Scott: That's true. Model decay is not generally something that I worry about. For me, for a model that starts to underperform what it has in the past...we tend to be a lot more qualitative about that. To give you an example of how one of our models might decay as opposed to somebody else’s models because again, we're not looking at... parameters in our models are not numbers with lots of decimal places to the right. They're mostly binary switches, if this happens we do this, if this happens we do this, if this happens we do this, because it's much more qualitative. It's almost like how a discretionary trader would trade a two or three day move in the marketplace based upon how he would feel like he's reacting to a bunch of other traders that are doing something. The decay would be something that is more tied to the structure of the market and very little to do with the parameter sets or other things. For example, quite a long time ago, we had some models that were trading off where the opening price was and back at that time period and for many years prior to that there was a real psychology about a gap. A lot of people have written about it, will the gap be closed, will this happen and so forth.
I had some models that I thought there was a reason why they would be under certain conditions overreaction on the open, and then I would go against that as part of our reversion strategies or repertoires and it tied out to this particular psychology and what was going on here. Over time, that model started to deteriorate, and you get to a point where, you're always reviewing performance everywhere, what's going on here, then the light bulb goes off. Well, as electronic trading and off hours and Globex started to become more and more prevalent, and as more people in Europe and Asia were having access to the same or similar markets, risk was being able to be transferred more effectively around the clock, so the pent-up demand on the open was slowly diminishing. There still is some, but it's usually retail people executing on the open while the professionals pull all their orders, and they create the big zig zag in the first 10 minutes. It's in different character than it used to have. When we understand that this is the psychology that we're doing. We're tying this out to this one principal, but the market structure itself is no longer offering us the opportunity to utilize that principal in this construct, then we make an adjustment to it. That type of thing isn't happening. It's not like all of our different models; we think that every day they're slightly deteriorating by .01%, and it's always a clock. I don't think that way at all, as a matter of fact nothing is more surprising to me when I dust off a model that I haven't even touched in 15 years, and it's at new equity highs. It's one of those things that make you feel great. Most of the times that I can track back to underperformance or poor performance for any stretch of time, rarely can be tied to a bad parameter set.
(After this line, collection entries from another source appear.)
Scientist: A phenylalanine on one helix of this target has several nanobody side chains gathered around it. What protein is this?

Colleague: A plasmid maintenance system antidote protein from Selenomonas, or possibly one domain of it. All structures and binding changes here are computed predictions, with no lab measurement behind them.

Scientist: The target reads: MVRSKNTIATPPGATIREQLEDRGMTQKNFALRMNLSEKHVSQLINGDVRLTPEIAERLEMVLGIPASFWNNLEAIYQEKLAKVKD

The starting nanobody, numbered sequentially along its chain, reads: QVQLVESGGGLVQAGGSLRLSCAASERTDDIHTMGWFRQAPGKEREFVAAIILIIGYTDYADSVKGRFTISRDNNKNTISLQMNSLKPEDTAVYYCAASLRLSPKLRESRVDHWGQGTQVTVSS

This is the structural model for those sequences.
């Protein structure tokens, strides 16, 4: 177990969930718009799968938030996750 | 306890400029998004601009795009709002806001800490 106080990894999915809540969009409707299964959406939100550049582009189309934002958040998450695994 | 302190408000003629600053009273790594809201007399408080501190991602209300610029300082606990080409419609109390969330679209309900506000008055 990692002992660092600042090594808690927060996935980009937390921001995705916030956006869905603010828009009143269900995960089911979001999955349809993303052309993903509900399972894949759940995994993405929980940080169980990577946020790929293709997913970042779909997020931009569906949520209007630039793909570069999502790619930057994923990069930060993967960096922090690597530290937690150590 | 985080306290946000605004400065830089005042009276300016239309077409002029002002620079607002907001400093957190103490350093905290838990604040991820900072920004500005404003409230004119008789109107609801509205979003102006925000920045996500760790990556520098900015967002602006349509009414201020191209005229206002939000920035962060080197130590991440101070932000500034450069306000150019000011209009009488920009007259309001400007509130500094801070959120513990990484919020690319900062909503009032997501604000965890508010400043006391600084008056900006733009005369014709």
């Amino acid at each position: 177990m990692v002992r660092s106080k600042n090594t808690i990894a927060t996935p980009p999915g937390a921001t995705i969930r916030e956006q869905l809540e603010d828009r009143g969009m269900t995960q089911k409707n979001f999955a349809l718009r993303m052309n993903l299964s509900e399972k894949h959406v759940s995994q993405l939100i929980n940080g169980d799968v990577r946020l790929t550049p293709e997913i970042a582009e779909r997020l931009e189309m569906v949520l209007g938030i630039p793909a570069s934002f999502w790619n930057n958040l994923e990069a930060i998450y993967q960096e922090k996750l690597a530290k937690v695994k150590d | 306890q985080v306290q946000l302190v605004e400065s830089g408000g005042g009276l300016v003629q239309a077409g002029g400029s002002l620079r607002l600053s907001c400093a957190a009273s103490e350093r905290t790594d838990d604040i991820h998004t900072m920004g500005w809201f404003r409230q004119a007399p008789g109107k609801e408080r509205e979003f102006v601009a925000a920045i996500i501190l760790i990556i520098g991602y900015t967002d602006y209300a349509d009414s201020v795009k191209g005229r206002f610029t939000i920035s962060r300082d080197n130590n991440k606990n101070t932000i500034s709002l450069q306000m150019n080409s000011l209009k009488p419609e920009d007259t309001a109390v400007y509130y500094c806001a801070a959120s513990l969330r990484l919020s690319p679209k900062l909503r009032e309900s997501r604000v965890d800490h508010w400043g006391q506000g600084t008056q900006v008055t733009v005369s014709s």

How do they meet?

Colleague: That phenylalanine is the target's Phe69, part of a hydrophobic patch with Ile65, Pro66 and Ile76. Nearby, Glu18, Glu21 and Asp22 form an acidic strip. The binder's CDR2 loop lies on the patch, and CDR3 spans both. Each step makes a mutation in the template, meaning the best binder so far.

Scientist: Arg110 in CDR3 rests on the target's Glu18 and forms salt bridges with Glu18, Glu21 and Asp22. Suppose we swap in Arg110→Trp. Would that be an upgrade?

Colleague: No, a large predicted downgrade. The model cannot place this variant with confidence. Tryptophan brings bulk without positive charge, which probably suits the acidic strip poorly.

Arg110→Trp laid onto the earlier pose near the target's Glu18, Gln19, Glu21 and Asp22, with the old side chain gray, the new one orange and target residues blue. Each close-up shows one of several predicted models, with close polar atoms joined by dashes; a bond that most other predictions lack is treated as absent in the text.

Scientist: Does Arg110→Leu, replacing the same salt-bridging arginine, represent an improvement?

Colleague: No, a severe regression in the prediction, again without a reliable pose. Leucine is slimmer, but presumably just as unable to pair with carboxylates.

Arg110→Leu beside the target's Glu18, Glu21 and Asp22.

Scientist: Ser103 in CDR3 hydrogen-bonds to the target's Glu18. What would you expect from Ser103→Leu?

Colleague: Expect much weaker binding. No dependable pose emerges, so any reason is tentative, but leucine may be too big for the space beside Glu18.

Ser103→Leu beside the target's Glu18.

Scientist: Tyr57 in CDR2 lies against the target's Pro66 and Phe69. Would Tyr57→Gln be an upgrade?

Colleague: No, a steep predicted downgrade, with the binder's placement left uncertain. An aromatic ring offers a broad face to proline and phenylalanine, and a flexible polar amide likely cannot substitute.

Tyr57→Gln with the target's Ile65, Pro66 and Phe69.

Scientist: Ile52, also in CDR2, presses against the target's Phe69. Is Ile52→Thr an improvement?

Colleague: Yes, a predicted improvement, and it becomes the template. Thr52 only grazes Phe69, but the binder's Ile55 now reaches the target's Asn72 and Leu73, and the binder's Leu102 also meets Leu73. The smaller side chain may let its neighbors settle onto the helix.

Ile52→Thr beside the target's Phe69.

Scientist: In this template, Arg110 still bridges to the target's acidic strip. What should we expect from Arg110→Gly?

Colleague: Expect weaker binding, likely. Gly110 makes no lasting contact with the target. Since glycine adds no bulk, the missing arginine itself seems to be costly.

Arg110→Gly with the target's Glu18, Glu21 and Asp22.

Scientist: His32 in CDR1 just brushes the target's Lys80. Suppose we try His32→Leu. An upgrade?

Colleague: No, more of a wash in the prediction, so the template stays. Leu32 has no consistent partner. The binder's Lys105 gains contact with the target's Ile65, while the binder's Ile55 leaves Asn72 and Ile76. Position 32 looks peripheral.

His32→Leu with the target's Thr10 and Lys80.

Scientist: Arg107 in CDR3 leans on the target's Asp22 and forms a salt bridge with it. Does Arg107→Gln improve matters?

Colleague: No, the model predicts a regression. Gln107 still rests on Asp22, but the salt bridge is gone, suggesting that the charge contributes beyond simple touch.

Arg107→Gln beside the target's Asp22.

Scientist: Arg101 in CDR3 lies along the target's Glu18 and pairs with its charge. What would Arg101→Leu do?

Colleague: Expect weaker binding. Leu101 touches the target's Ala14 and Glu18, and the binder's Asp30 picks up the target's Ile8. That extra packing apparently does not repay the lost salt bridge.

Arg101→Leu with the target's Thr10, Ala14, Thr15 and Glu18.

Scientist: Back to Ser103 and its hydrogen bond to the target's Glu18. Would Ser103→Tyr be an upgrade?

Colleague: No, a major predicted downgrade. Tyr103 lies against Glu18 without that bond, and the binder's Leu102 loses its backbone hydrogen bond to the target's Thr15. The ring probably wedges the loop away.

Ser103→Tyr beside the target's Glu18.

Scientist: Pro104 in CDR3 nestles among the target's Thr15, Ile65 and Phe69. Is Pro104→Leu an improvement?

Usually it's tied to a principle that wasn't fully tied out... you're always balancing trying to make decisions about things.
One of the biggest risks is changing anything about your models because you can have incredible slippage. You stop trading one model because it's doing poorly and then you add one that's doing well, but then all of a sudden the one that you just dumped has a huge recovery and the one that you got in does poorly and all you have to do is do that a couple of times in succession and you're looking at double your max drawdown and all your clients are going away. A process by which you implement changes is as important as the changes themselves. But a big part of that is understanding what's driving the changes, because things that are coming from a universal are a lot different than things that are coming from the particulars, in my opinion anyway.